August 23, 2011

Prime Minister David Cameron

Prime Minister David Cameron

In a widely anathematized BBC intervention, historian David Starkey said Enoch Powell had been correct in 1968 to warn of large-scale civil unrest caused by immigration. But Starkey noted that something other racial violence had occurred:

The whites have become black.…A particular sort of violent, destructive, nihilistic, gangster culture has become the fashion…[which is] why so many of us have this sense literally of a foreign country.

Rather than all blacks assimilating upward to the habits of Kingston, Surrey, as multiculturalists pleasantly assumed they would, many working-class whites have instead assimilated downward to the habits of Kingston, Jamaica. 
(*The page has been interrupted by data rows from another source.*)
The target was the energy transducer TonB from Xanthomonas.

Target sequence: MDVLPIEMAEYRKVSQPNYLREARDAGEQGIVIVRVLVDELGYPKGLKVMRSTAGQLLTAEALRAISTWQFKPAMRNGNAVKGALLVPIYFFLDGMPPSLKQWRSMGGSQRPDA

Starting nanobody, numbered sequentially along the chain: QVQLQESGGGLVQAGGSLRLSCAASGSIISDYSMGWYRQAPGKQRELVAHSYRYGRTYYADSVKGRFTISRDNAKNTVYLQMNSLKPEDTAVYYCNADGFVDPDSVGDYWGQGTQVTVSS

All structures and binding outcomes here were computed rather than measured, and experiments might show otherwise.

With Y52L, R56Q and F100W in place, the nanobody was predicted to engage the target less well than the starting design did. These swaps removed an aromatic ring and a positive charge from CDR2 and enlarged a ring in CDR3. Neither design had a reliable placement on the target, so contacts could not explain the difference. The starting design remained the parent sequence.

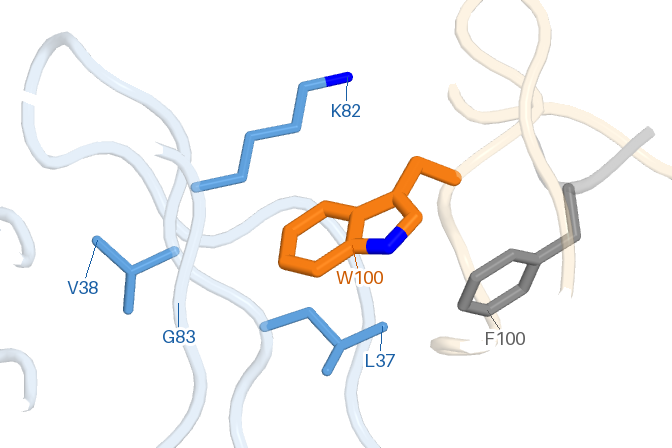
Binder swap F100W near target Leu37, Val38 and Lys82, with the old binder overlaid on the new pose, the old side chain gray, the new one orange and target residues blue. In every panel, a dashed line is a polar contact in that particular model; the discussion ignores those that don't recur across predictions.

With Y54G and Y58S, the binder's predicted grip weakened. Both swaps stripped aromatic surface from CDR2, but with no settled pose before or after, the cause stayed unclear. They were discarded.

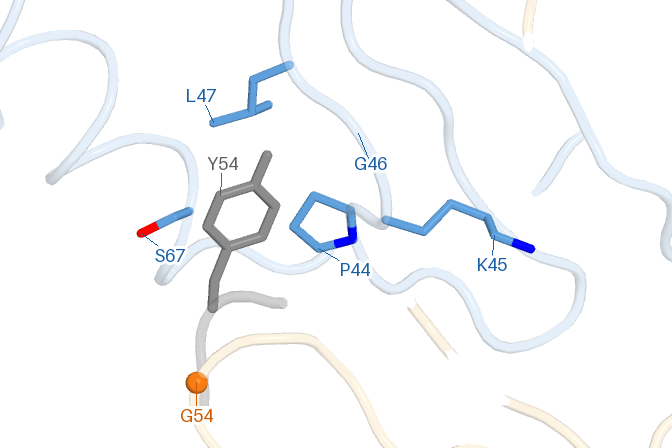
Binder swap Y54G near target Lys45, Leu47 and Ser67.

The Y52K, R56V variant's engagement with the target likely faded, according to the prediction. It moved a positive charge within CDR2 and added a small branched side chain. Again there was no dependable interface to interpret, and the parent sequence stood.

Starkey’s comments elicited frustration from Dreda Say Mitchell:

Are the debates about “race” and criminality that were supposed to have been fought and won decades ago going to have to be rehashed?

Who “supposed” all this? And when were those “debates”?
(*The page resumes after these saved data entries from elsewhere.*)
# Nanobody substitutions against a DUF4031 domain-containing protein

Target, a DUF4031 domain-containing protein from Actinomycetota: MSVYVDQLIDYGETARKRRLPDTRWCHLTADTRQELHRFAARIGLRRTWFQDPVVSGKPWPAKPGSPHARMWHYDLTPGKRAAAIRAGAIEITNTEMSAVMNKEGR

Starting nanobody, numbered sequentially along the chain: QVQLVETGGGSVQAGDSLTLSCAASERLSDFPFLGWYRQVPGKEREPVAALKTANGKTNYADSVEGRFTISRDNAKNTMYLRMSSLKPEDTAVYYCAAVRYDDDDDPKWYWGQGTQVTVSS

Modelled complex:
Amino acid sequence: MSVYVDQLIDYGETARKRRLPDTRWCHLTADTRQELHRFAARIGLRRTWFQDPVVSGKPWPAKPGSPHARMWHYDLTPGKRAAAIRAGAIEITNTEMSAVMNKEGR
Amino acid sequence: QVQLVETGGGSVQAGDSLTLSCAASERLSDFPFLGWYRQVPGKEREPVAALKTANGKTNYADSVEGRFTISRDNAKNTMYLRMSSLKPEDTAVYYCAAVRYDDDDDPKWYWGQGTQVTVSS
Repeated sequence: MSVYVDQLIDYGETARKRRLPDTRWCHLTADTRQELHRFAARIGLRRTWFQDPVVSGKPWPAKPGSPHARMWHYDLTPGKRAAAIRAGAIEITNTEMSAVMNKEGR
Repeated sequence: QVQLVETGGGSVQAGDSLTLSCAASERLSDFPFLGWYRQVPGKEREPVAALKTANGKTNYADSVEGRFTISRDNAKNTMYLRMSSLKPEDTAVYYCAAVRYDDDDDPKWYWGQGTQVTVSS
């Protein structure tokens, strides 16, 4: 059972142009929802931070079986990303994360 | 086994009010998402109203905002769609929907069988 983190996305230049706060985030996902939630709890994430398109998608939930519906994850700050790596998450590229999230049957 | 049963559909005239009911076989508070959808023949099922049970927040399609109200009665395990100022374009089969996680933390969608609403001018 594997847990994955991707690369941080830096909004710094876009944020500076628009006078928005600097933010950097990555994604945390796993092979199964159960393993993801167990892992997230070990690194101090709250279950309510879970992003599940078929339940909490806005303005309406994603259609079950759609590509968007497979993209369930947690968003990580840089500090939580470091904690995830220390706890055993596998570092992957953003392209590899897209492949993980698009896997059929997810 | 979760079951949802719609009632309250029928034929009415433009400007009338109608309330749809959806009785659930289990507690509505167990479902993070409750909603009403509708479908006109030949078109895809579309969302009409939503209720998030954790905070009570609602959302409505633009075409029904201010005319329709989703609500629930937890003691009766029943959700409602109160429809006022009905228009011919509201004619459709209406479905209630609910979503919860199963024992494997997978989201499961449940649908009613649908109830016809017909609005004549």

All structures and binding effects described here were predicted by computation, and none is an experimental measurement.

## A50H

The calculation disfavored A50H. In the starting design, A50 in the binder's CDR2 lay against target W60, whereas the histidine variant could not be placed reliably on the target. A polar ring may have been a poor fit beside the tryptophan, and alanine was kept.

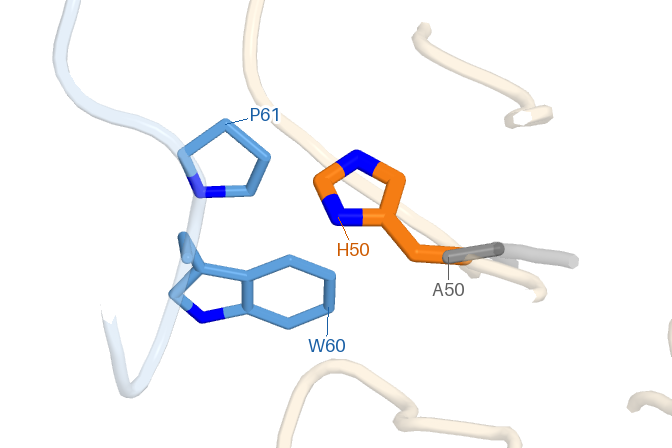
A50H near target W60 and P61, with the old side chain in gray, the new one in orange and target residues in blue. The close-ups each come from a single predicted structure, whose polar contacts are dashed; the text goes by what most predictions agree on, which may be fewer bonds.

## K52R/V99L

Both she and her bête blanc Prof. Starkey may be too quick to write off the possibility of interracial conflict. While on the one hand black solidarity extended to a temporary gang truce, anti-black outbreaks were planned by Asians seeking retaliation for the three shopkeepers’ deaths—mercifully averted thanks to the murdered men’s families. 

Working-class whites (nastily nicknamed “chavs”) fared badly in all accounts. Those who weren’t accused of being bleached-out gangstas or brainless burglars were accused of white racism after some banded together to patrol Enfield and Eltham. While the actions of Asians defending their property were held up as examples of communal can-do, identical actions by these men were “vigilantism,” and the police broke them up. As Spiked’s Brendan O’Neill observed:

The riots have confirmed, once more, the gaping chasm between Britain’s elites and its white working-class natives. In the eyes of our betters and rulers, these whites are the true aliens.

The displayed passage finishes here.